# TASK ITEM:
Each line of the records needs to be written out exactly, with any image left out.

(Stored items)
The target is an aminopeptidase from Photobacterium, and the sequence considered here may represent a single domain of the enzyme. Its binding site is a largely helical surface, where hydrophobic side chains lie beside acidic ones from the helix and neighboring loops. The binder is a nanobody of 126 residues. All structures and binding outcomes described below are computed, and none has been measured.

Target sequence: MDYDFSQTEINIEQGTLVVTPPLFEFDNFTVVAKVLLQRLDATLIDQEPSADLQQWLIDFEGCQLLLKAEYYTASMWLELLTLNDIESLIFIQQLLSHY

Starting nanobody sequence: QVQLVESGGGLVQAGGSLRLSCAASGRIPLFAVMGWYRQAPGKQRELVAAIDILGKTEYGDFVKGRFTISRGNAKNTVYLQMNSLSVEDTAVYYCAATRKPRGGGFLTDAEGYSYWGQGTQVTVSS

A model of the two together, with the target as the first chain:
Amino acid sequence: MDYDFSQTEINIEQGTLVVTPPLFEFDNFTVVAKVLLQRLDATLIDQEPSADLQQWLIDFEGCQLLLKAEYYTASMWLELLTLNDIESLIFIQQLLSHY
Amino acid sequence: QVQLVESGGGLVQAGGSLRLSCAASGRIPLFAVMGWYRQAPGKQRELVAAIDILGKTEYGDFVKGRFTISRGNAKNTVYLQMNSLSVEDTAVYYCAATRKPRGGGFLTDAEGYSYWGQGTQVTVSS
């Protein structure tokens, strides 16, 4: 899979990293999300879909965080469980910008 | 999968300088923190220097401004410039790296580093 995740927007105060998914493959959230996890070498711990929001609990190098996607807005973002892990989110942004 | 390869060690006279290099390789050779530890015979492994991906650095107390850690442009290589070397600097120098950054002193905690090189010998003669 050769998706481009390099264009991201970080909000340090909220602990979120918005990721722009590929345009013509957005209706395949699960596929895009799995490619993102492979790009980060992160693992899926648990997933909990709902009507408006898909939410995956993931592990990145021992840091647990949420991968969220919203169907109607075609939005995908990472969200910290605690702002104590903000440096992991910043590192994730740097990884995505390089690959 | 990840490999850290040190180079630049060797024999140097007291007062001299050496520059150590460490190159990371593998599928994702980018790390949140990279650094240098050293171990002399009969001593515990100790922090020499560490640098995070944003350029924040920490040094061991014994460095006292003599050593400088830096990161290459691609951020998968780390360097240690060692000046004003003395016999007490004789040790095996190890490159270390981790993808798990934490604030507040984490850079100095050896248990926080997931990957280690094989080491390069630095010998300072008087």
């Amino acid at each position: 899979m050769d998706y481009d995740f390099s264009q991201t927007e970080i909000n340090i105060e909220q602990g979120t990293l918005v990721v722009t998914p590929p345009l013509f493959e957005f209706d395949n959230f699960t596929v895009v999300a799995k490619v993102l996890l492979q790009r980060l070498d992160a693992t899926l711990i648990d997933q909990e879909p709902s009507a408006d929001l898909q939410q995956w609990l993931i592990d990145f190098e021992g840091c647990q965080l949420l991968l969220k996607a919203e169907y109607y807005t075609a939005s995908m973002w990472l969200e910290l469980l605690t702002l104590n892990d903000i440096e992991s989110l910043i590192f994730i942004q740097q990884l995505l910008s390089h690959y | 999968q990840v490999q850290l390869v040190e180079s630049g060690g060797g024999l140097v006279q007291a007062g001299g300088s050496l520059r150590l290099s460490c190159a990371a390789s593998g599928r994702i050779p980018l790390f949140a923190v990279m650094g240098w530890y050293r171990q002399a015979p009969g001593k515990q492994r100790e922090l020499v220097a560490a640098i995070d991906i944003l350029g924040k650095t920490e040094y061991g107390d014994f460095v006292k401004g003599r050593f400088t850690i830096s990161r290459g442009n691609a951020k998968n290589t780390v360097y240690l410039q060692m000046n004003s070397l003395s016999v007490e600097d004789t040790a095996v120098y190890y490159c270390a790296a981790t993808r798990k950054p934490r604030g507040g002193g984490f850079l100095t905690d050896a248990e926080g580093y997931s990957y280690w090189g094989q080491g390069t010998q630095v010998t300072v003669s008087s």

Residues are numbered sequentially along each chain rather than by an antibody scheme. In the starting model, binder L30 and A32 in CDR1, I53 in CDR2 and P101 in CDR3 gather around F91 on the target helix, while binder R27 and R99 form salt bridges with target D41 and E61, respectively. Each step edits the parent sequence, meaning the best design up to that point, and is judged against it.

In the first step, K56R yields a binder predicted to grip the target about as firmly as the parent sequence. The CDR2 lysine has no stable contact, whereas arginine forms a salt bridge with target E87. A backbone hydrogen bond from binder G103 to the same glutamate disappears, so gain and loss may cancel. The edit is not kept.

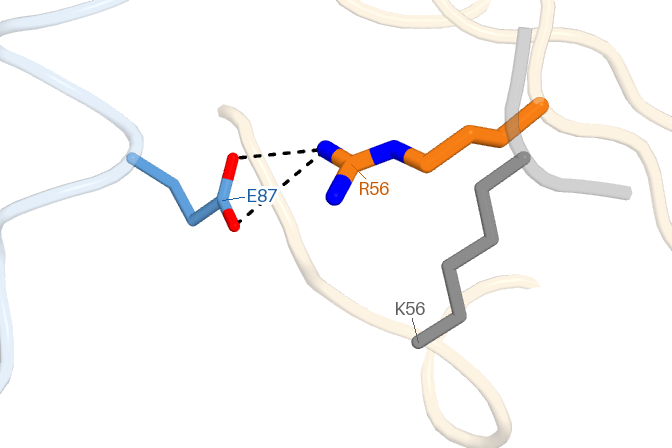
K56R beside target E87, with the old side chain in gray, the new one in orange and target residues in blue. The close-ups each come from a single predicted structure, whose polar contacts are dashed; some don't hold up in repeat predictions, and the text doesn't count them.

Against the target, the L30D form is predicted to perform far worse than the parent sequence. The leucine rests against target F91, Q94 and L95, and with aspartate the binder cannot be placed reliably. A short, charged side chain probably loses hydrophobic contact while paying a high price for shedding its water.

# EXPECTED ANSWER:
The target is an aminopeptidase from Photobacterium, and the sequence considered here may represent a single domain of the enzyme. Its binding site is a largely helical surface, where hydrophobic side chains lie beside acidic ones from the helix and neighboring loops. The binder is a nanobody of 126 residues. All structures and binding outcomes described below are computed, and none has been measured.

Target sequence: MDYDFSQTEINIEQGTLVVTPPLFEFDNFTVVAKVLLQRLDATLIDQEPSADLQQWLIDFEGCQLLLKAEYYTASMWLELLTLNDIESLIFIQQLLSHY

Starting nanobody sequence: QVQLVESGGGLVQAGGSLRLSCAASGRIPLFAVMGWYRQAPGKQRELVAAIDILGKTEYGDFVKGRFTISRGNAKNTVYLQMNSLSVEDTAVYYCAATRKPRGGGFLTDAEGYSYWGQGTQVTVSS

A model of the two together, with the target as the first chain:
Amino acid sequence: MDYDFSQTEINIEQGTLVVTPPLFEFDNFTVVAKVLLQRLDATLIDQEPSADLQQWLIDFEGCQLLLKAEYYTASMWLELLTLNDIESLIFIQQLLSHY
Amino acid sequence: QVQLVESGGGLVQAGGSLRLSCAASGRIPLFAVMGWYRQAPGKQRELVAAIDILGKTEYGDFVKGRFTISRGNAKNTVYLQMNSLSVEDTAVYYCAATRKPRGGGFLTDAEGYSYWGQGTQVTVSS
């Protein structure tokens, strides 16, 4: 899979990293999300879909965080469980910008 | 999968300088923190220097401004410039790296580093 995740927007105060998914493959959230996890070498711990929001609990190098996607807005973002892990989110942004 | 390869060690006279290099390789050779530890015979492994991906650095107390850690442009290589070397600097120098950054002193905690090189010998003669 050769998706481009390099264009991201970080909000340090909220602990979120918005990721722009590929345009013509957005209706395949699960596929895009799995490619993102492979790009980060992160693992899926648990997933909990709902009507408006898909939410995956993931592990990145021992840091647990949420991968969220919203169907109607075609939005995908990472969200910290605690702002104590903000440096992991910043590192994730740097990884995505390089690959 | 990840490999850290040190180079630049060797024999140097007291007062001299050496520059150590460490190159990371593998599928994702980018790390949140990279650094240098050293171990002399009969001593515990100790922090020499560490640098995070944003350029924040920490040094061991014994460095006292003599050593400088830096990161290459691609951020998968780390360097240690060692000046004003003395016999007490004789040790095996190890490159270390981790993808798990934490604030507040984490850079100095050896248990926080997931990957280690094989080491390069630095010998300072008087």
């Amino acid at each position: 899979m050769d998706y481009d995740f390099s264009q991201t927007e970080i909000n340090i105060e909220q602990g979120t990293l918005v990721v722009t998914p590929p345009l013509f493959e957005f209706d395949n959230f699960t596929v895009v999300a799995k490619v993102l996890l492979q790009r980060l070498d992160a693992t899926l711990i648990d997933q909990e879909p709902s009507a408006d929001l898909q939410q995956w609990l993931i592990d990145f190098e021992g840091c647990q965080l949420l991968l969220k996607a919203e169907y109607y807005t075609a939005s995908m973002w990472l969200e910290l469980l605690t702002l104590n892990d903000i440096e992991s989110l910043i590192f994730i942004q740097q990884l995505l910008s390089h690959y | 999968q990840v490999q850290l390869v040190e180079s630049g060690g060797g024999l140097v006279q007291a007062g001299g300088s050496l520059r150590l290099s460490c190159a990371a390789s593998g599928r994702i050779p980018l790390f949140a923190v990279m650094g240098w530890y050293r171990q002399a015979p009969g001593k515990q492994r100790e922090l020499v220097a560490a640098i995070d991906i944003l350029g924040k650095t920490e040094y061991g107390d014994f460095v006292k401004g003599r050593f400088t850690i830096s990161r290459g442009n691609a951020k998968n290589t780390v360097y240690l410039q060692m000046n004003s070397l003395s016999v007490e600097d004789t040790a095996v120098y190890y490159c270390a790296a981790t993808r798990k950054p934490r604030g507040g002193g984490f850079l100095t905690d050896a248990e926080g580093y997931s990957y280690w090189g094989q080491g390069t010998q630095v010998t300072v003669s008087s």

Residues are numbered sequentially along each chain rather than by an antibody scheme. In the starting model, binder L30 and A32 in CDR1, I53 in CDR2 and P101 in CDR3 gather around F91 on the target helix, while binder R27 and R99 form salt bridges with target D41 and E61, respectively. Each step edits the parent sequence, meaning the best design up to that point, and is judged against it.

In the first step, K56R yields a binder predicted to grip the target about as firmly as the parent sequence. The CDR2 lysine has no stable contact, whereas arginine forms a salt bridge with target E87. A backbone hydrogen bond from binder G103 to the same glutamate disappears, so gain and loss may cancel. The edit is not kept.

K56R beside target E87, with the old side chain in gray, the new one in orange and target residues in blue. The close-ups each come from a single predicted structure, whose polar contacts are dashed; some don't hold up in repeat predictions, and the text doesn't count them.

Against the target, the L30D form is predicted to perform far worse than the parent sequence. The leucine rests against target F91, Q94 and L95, and with aspartate the binder cannot be placed reliably. A short, charged side chain probably loses hydrophobic contact while paying a high price for shedding its water.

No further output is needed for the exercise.